At a time when ever-burgeoning stress and anxiety have become a part of everyone’s daily lives, therapy comes highly recommended. While many have heard of therapy, most only think of it as sitting on a couch with a doctor-like figure in front of them, as they talk about their mental health issues and discuss solutions. In reality, however, a lot of other unique therapy procedures also exist, and one is gaining immense popularity here in India — dance/movement therapy (DMT).
It might not be a very uncommon concept abroad, but in India it is just starting to turn heads. This type of therapy allows one to address issues — many from their subconscious — through the use of a physical activity like dance. Movement is different for every individual. Their particular way of moving is seen as a form of communication. Dance/movement psychotherapists try to help individuals find a language that expresses their experience. DMT as a form of psychotherapy is now on the rise in metro cities.

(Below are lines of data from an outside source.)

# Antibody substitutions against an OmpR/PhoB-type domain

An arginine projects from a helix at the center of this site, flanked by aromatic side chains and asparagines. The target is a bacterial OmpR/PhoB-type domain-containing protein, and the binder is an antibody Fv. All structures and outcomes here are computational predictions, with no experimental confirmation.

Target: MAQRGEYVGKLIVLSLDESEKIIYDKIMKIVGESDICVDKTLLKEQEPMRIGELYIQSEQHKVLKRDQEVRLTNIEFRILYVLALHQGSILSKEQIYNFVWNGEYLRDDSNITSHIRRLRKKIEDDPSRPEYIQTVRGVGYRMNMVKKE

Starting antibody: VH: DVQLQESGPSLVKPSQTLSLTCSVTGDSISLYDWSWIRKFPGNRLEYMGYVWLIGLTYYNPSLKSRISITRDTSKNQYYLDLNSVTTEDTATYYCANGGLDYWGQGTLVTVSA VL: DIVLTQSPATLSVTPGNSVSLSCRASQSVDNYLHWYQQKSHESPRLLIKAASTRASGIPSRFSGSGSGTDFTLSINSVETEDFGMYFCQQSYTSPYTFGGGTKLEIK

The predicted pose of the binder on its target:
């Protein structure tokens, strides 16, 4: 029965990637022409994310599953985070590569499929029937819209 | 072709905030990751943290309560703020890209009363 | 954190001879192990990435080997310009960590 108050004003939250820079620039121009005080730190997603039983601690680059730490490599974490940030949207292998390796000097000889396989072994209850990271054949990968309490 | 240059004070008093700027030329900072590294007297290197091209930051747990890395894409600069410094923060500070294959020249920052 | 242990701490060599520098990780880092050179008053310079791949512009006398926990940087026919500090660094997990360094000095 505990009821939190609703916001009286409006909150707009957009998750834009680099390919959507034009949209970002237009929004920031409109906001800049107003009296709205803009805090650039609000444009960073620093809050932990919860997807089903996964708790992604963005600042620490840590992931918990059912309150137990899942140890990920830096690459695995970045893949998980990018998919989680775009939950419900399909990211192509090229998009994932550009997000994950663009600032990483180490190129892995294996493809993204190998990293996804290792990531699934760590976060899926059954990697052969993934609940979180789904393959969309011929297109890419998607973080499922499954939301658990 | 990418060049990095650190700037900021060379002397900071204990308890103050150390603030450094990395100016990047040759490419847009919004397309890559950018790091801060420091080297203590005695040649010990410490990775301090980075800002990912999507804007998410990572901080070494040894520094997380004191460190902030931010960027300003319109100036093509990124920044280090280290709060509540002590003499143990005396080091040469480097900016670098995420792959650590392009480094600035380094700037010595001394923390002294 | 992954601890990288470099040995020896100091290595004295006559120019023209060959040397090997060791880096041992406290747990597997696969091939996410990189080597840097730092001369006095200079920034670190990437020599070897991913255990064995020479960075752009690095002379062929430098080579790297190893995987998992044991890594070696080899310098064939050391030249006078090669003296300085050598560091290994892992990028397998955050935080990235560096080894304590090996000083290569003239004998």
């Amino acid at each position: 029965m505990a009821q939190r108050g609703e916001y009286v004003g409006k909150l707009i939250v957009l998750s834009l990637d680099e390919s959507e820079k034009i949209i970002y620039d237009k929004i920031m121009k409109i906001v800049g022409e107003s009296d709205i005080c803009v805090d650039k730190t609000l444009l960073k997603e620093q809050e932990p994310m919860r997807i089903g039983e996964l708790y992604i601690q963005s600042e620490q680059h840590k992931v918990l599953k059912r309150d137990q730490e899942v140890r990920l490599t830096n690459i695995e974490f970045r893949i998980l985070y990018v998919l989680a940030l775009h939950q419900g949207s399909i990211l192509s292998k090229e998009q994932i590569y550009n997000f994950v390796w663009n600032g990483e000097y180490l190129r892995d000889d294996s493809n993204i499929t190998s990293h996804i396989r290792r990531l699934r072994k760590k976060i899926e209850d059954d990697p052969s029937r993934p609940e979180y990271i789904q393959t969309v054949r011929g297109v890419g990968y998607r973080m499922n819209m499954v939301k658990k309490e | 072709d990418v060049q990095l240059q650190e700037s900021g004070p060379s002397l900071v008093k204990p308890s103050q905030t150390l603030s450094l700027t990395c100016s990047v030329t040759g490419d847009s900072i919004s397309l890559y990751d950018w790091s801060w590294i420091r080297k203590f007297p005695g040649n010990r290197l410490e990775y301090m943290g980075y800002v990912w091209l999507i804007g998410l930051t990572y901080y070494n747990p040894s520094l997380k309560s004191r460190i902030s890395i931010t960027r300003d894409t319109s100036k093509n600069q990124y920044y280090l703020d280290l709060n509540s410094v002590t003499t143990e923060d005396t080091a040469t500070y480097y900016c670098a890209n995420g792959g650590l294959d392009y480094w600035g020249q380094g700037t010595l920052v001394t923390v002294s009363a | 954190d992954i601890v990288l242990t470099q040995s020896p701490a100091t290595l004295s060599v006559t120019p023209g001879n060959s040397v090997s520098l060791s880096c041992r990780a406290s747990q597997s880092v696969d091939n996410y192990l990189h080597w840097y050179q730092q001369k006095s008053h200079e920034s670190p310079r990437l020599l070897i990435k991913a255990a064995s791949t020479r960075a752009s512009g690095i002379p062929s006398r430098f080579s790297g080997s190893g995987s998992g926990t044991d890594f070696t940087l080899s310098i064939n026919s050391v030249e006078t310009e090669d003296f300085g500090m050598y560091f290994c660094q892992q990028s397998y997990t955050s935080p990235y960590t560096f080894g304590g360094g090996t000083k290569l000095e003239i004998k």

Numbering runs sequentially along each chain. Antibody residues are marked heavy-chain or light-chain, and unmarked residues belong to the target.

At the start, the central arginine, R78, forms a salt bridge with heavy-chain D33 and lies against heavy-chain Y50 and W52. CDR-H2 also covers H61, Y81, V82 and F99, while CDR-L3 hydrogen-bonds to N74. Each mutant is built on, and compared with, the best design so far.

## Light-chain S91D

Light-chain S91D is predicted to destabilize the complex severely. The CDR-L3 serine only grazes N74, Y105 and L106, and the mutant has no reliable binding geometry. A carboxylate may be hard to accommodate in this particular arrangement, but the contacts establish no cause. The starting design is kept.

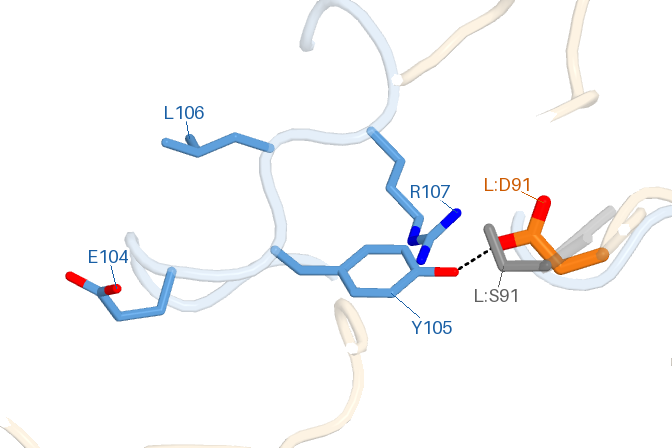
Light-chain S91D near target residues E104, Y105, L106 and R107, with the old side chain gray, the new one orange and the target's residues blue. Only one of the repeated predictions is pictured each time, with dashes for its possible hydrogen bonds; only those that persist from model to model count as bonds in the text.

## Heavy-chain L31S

“Mental health across the globe is still a bit of a taboo. People are not open to talk about these issues, unlike a physical health issue for which they will run to the doctor. So, it sometimes become difficult for people to take professional help in a proper way,” believes Abhay Srivastava, a dance/movement therapy facilitator.
Speaking of what makes this experience unique, Srivastava says, “Being very cognitive and rational by nature, humans keep gathering beliefs, opinions and notions from their surroundings, upbringing and conditioning. This is why the conventional talk therapy might become difficult. One cannot be sure if what they are sharing is actually their own understanding of the situation or what they have absorbed. But, in case of your body, there is no fixed syntax. In movement therapy we don’t do any kind of analysis or interpretation. It is more of a process work.” He believes that the change and healing in such therapy takes place within an individual. “Mind and body are interconnected. So, instead of approaching through the mind and coming to the body, what if we start approaching the body and let it have an impact on the mind?” he says.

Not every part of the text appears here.